Never go to war with a popular TV program

Way back in the early nineties, there was a popular sitcom called “Murphy Brown” set in a TV newsroom. The plot device of the lead character’s single motherhood offended then vice president Dan Quayle1, and he gave a speech in which he criticized the character by name, almost as if she were a real person.

Delighted by the gift they had been handed, the writers duly wrote the remarks into the next season opener and nuked the vice president from orbit. Weeks later, America elected Bill Clinton2 president.

Look, there are lots of reasons why the Bush/Quayle ticket went down.
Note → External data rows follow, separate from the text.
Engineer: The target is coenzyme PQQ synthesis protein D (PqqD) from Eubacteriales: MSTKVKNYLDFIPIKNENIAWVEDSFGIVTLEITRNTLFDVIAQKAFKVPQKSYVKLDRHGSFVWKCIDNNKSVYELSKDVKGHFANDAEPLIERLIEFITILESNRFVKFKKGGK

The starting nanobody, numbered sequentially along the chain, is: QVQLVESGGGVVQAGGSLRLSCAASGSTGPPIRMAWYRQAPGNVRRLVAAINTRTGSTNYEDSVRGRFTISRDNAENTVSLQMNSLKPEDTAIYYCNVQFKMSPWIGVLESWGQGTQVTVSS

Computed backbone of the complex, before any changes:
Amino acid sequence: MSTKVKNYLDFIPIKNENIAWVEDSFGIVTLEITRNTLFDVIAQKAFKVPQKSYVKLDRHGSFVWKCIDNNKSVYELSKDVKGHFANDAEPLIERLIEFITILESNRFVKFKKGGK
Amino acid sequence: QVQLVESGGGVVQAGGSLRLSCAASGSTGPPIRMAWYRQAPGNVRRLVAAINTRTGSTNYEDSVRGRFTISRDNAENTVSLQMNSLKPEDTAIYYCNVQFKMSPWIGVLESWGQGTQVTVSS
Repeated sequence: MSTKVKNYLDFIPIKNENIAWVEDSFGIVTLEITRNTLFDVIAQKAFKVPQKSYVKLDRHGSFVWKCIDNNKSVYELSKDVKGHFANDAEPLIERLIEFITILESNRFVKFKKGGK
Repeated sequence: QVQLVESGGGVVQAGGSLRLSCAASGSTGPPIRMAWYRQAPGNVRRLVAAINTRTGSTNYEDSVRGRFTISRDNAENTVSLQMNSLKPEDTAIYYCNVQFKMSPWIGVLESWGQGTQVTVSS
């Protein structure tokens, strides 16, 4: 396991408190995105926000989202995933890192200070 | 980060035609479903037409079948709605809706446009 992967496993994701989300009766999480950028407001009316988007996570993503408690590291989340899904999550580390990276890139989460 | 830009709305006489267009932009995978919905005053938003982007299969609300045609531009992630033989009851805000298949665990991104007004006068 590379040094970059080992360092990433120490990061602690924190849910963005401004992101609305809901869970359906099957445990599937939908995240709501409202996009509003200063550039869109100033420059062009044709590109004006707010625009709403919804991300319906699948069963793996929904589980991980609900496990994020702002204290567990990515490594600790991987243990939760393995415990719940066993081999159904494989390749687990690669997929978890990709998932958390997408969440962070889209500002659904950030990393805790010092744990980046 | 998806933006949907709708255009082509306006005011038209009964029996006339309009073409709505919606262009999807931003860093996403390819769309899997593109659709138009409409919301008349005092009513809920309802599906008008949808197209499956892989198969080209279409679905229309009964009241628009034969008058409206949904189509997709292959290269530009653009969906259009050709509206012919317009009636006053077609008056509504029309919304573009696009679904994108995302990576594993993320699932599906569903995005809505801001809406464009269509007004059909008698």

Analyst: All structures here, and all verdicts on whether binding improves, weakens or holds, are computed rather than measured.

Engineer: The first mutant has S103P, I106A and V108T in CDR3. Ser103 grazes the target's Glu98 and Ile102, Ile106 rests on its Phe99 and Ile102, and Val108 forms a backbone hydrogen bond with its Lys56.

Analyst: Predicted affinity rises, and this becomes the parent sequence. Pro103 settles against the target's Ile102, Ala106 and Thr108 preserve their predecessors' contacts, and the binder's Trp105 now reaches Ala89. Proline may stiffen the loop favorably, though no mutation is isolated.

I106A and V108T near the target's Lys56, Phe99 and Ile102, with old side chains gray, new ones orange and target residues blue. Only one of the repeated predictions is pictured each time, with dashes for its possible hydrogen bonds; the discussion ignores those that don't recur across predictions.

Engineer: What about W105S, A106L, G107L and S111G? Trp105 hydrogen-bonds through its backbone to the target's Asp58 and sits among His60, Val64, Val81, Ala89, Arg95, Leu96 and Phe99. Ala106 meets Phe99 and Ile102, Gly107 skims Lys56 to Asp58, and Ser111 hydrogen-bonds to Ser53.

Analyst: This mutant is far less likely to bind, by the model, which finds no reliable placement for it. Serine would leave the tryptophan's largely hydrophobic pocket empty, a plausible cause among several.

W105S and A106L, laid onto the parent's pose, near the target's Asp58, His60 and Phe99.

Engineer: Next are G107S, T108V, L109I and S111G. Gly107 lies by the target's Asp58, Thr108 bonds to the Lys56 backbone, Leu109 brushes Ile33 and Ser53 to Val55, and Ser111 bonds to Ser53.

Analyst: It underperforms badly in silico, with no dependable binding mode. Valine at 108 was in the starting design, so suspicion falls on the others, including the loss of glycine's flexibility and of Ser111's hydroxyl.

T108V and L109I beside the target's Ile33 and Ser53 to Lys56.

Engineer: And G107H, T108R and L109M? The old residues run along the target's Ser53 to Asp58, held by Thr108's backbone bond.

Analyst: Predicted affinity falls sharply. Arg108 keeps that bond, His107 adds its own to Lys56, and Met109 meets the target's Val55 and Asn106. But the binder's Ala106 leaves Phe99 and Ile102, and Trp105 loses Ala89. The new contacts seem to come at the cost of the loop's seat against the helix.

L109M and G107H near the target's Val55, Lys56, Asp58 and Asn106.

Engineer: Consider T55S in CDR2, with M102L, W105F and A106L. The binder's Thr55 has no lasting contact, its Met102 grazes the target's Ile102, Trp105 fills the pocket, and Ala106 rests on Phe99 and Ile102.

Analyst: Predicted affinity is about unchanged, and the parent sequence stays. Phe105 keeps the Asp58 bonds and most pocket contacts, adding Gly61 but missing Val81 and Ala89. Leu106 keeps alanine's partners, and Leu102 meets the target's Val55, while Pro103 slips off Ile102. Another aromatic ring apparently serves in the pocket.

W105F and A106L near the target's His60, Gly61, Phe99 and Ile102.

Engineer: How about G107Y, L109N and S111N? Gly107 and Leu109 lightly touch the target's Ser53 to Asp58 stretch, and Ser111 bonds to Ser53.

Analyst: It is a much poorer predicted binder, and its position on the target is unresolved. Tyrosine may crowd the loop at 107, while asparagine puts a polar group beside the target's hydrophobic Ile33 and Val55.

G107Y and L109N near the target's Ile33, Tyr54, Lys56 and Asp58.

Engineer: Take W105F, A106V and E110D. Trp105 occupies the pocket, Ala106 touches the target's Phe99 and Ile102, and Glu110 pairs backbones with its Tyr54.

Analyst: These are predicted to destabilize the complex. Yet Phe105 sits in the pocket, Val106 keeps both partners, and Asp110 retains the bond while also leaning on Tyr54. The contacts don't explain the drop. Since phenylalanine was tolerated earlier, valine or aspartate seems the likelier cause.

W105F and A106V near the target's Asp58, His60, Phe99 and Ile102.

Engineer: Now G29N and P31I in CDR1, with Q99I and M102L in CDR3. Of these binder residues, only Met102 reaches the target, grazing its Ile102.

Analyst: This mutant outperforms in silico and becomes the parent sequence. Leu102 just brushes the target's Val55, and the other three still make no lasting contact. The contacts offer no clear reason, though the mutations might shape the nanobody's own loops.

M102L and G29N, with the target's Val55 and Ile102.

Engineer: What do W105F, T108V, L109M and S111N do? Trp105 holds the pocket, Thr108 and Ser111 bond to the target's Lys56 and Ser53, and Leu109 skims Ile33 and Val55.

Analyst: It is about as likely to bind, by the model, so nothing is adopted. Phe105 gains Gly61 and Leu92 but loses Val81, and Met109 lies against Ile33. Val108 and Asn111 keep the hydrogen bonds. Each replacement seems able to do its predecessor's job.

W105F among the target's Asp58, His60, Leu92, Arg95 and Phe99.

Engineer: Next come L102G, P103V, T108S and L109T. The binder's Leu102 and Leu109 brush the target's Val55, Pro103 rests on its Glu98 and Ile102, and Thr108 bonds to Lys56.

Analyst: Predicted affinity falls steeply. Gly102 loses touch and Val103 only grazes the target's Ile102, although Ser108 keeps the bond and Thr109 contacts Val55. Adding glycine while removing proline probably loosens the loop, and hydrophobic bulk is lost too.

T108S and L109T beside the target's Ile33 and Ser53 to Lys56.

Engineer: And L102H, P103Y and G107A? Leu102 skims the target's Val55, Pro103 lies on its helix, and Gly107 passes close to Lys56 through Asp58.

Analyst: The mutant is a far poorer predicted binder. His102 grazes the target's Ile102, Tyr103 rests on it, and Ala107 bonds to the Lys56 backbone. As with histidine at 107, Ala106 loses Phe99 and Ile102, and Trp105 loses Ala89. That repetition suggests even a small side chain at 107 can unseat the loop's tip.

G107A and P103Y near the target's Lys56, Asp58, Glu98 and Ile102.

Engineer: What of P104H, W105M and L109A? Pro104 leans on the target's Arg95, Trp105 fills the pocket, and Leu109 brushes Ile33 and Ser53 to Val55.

Among them were that Bill Clinton radiated white-hot sex (too much for his own good, tbh) while George H.W. Bush radiated Yalie barbershop quartet and surplus initials. But Quayle linking the recent LA riots to a sitcom didn’t help, and it enshrined a truism of modern public relations: don’t go to war with a TV show.

We live in a different media era. Network sitcoms aren’t the vanguard of culture they were back in the nineties (the era of Seinfeld, Friends3, etc.), and the modern equivalent of that truism might be, “don’t go to war with a meme.”

And, whatever you do, don’t go to war with a meme based on a popular TV show!